▶ [WHAT IS EXPECTED]: Find the lines below that contain the string "brushes". Copy each one.

▶ [SUPPLIED MATERIAL]:
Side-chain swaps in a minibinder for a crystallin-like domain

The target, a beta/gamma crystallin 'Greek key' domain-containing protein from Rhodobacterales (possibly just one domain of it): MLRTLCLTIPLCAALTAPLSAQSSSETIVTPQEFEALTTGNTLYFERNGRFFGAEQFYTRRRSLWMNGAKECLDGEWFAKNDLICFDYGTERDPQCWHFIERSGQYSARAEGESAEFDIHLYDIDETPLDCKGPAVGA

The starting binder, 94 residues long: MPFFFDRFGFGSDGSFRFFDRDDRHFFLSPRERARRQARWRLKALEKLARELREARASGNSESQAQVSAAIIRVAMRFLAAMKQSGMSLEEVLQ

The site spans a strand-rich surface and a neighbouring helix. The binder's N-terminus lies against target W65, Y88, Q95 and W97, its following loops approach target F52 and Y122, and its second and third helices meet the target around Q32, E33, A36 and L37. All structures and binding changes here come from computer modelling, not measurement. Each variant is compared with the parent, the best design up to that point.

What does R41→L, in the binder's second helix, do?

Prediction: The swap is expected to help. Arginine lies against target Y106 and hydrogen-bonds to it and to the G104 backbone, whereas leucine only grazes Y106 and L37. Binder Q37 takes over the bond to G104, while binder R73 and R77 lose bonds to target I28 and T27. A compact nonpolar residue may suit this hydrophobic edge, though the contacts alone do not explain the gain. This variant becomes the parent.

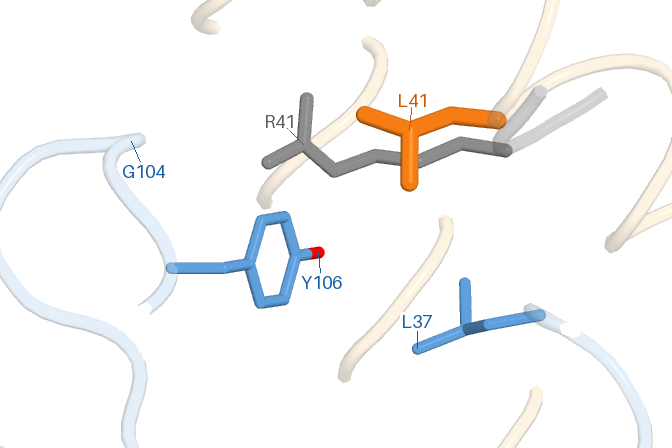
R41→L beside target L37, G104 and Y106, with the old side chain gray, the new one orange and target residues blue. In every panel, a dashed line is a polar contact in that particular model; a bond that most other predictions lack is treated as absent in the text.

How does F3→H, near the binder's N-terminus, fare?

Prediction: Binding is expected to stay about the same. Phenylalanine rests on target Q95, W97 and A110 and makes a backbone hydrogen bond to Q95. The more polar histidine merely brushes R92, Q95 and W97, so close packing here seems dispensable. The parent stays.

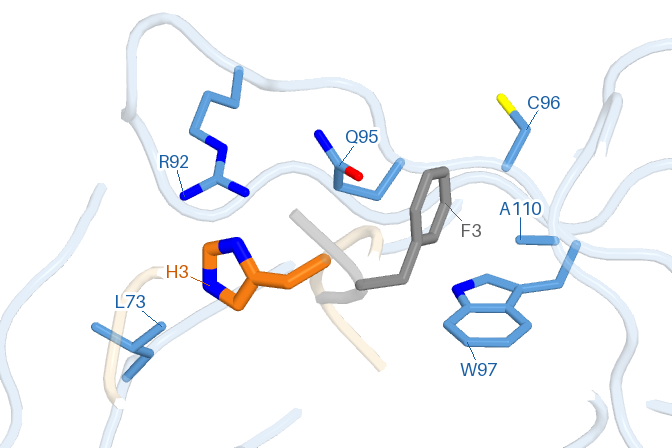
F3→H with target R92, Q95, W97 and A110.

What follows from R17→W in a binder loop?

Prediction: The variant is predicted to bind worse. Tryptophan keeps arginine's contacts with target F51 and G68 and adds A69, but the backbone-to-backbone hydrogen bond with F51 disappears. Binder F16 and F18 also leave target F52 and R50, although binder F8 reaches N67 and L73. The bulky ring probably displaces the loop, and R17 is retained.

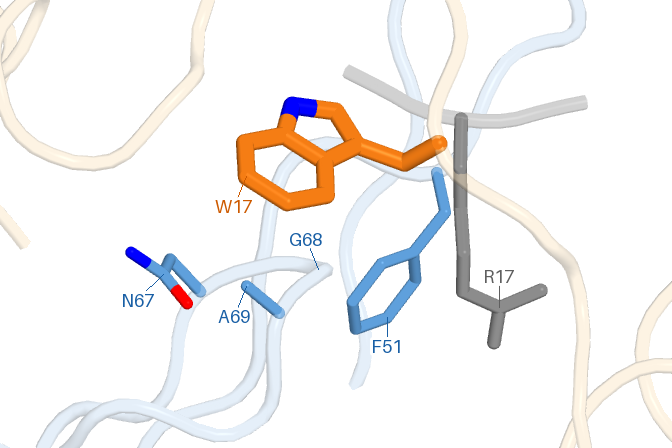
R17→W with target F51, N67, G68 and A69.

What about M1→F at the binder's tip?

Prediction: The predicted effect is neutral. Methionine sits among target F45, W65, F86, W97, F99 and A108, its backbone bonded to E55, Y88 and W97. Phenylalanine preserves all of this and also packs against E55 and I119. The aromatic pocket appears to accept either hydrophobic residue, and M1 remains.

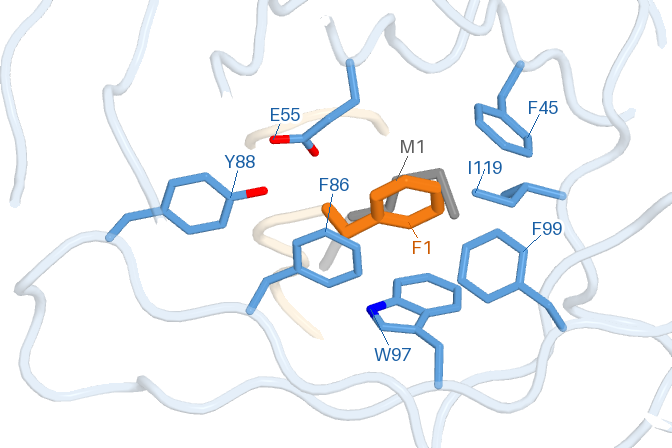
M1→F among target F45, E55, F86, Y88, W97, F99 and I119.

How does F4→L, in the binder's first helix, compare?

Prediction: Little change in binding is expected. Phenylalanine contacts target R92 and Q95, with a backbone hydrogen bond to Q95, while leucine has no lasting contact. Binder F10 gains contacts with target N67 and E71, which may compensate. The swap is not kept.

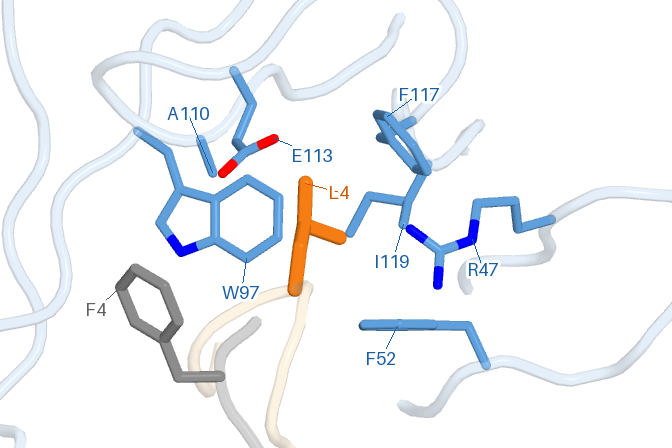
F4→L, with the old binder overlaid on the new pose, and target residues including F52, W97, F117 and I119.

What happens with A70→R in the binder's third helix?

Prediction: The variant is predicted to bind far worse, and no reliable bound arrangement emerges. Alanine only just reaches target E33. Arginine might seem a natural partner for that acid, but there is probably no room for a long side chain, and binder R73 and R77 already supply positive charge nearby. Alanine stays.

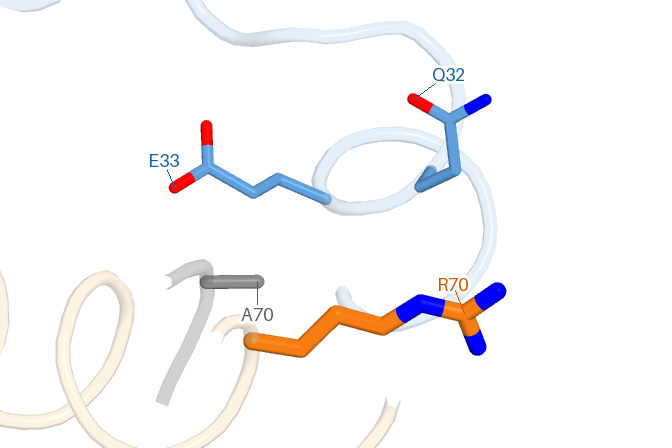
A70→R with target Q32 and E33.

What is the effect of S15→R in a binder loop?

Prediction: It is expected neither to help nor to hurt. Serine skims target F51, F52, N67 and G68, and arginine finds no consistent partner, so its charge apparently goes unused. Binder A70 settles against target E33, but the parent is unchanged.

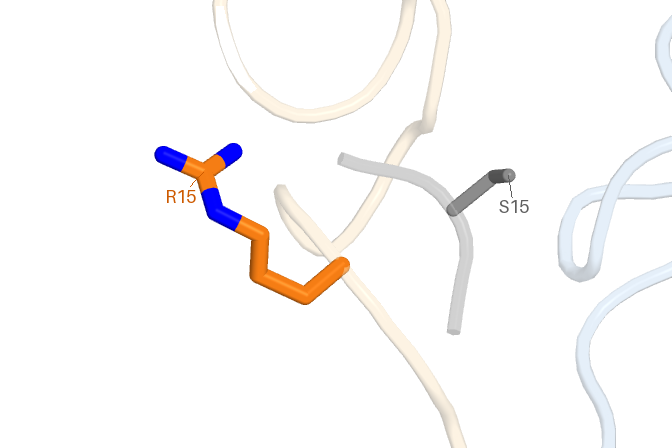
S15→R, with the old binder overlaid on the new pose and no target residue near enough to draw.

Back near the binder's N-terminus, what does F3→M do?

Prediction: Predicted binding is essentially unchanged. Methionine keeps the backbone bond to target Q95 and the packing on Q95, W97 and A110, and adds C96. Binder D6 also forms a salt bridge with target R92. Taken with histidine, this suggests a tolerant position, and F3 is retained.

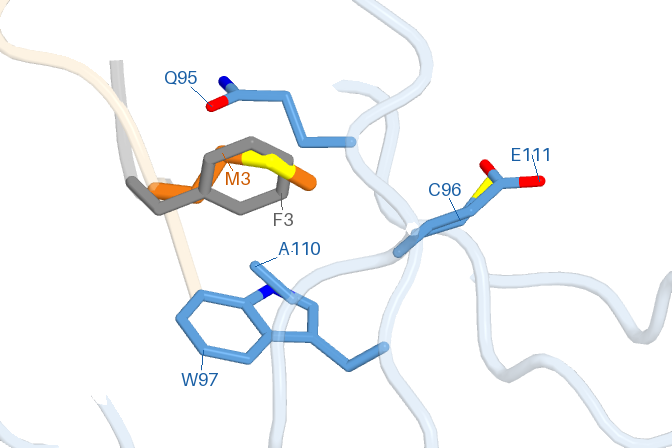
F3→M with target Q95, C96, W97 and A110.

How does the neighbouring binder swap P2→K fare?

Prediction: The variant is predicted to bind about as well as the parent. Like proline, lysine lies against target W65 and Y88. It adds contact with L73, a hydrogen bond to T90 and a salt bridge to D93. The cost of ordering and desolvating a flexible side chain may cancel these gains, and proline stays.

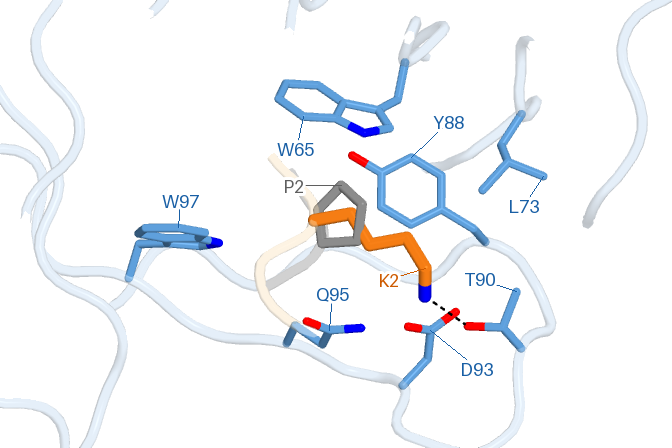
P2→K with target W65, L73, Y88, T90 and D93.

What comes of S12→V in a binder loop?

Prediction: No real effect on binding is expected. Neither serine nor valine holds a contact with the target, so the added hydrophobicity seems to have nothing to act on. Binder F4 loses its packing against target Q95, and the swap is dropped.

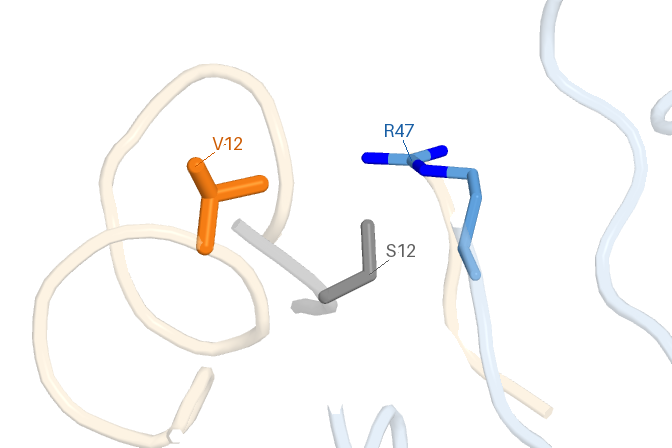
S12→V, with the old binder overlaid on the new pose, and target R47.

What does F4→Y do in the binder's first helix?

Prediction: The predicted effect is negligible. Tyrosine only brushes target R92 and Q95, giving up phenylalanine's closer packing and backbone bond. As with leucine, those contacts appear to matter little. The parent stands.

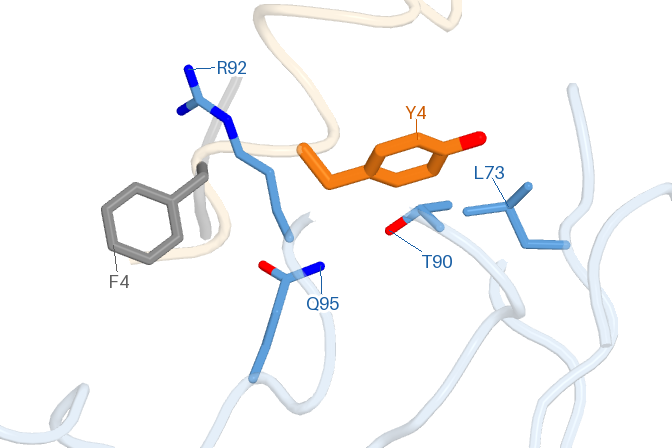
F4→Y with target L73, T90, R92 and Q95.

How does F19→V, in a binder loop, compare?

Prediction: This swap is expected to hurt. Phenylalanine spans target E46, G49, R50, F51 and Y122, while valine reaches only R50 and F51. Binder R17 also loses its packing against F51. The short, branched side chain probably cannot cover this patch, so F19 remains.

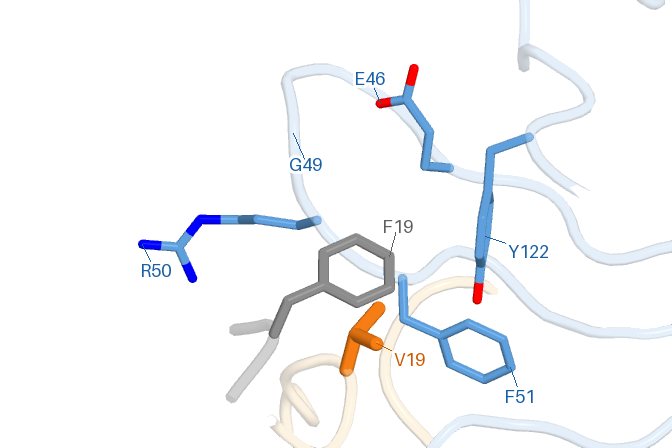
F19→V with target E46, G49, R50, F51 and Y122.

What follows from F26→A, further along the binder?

▶ [SOLUTION BELOW]:
Prediction: Binding is expected to stay about the same. Phenylalanine rests on target Q95, W97 and A110 and makes a backbone hydrogen bond to Q95. The more polar histidine merely brushes R92, Q95 and W97, so close packing here seems dispensable. The parent stays.
Prediction: The predicted effect is negligible. Tyrosine only brushes target R92 and Q95, giving up phenylalanine's closer packing and backbone bond. As with leucine, those contacts appear to matter little. The parent stands.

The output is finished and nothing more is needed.